Locate the word "model" in the entries below, then gather every line that holds it.

== Excerpted data ==

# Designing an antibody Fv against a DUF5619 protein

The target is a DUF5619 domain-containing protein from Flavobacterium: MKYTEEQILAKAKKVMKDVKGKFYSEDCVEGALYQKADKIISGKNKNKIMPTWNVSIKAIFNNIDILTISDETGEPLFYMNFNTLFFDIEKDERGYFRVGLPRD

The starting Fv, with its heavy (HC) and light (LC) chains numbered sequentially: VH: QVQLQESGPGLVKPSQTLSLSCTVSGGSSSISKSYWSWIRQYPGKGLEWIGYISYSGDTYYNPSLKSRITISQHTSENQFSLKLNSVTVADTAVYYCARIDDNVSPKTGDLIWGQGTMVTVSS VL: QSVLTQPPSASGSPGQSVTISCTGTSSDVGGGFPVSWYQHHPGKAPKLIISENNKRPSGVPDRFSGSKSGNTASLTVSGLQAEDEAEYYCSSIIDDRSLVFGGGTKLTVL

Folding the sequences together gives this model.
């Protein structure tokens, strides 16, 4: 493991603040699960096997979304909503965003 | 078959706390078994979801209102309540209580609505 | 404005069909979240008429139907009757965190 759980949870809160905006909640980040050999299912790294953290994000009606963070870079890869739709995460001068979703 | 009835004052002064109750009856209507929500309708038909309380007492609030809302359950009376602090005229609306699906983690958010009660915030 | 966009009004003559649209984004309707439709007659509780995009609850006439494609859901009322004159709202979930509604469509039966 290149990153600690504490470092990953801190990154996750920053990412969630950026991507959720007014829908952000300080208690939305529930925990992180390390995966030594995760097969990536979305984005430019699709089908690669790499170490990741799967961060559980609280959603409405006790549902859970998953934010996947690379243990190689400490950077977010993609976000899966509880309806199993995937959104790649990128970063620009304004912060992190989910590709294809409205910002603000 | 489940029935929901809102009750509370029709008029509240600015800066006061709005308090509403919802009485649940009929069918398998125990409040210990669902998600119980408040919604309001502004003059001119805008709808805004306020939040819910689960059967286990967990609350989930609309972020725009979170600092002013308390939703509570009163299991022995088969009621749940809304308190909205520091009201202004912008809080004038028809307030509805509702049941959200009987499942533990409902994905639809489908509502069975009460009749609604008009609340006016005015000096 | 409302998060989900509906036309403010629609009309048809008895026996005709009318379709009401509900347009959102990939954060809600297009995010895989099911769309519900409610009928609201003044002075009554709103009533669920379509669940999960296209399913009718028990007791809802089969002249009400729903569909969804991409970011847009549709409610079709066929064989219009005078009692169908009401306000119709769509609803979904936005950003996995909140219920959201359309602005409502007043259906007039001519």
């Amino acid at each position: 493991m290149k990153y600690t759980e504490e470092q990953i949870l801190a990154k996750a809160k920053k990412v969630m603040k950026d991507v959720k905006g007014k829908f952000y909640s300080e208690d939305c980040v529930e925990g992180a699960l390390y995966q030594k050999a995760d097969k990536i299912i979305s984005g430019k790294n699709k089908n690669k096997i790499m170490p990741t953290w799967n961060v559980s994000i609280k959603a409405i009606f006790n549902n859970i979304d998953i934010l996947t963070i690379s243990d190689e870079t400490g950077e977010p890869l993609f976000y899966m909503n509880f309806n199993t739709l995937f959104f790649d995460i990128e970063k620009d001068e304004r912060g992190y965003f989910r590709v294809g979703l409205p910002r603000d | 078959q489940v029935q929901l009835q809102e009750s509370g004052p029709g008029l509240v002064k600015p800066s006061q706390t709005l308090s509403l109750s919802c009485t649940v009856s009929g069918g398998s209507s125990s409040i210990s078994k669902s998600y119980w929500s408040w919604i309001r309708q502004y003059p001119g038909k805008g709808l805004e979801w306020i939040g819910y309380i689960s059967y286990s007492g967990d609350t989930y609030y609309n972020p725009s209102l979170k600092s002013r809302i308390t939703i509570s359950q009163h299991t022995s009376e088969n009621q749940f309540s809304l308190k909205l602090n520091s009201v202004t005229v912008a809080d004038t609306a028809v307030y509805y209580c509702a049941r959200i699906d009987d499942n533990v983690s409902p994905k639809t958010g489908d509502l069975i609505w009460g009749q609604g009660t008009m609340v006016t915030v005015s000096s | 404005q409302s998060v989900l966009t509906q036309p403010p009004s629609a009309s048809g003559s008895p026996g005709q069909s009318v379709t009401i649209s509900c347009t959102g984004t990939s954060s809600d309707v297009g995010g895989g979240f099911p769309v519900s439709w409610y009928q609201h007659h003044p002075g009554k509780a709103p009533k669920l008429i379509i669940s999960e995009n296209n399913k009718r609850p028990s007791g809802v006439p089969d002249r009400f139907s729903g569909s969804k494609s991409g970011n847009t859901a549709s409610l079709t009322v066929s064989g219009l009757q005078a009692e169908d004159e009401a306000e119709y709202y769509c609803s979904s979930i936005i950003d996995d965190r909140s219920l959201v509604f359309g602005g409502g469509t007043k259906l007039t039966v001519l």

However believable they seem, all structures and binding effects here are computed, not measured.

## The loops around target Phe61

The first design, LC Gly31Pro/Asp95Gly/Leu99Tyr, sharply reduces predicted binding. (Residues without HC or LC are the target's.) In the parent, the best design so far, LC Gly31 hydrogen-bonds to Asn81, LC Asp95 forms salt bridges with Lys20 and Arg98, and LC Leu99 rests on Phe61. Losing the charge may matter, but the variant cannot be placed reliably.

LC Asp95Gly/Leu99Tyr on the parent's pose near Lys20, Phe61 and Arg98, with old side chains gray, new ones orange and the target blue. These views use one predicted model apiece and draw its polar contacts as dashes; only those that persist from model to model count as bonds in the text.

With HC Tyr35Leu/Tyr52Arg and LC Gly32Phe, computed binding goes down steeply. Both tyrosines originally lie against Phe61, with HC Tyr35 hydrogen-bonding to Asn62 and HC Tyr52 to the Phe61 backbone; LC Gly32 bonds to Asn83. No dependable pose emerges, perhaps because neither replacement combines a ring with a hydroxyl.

===

Solved exercise:
Folding the sequences together gives this model.
LC Asp95Gly/Leu99Tyr on the parent's pose near Lys20, Phe61 and Arg98, with old side chains gray, new ones orange and the target blue. These views use one predicted model apiece and draw its polar contacts as dashes; only those that persist from model to model count as bonds in the text.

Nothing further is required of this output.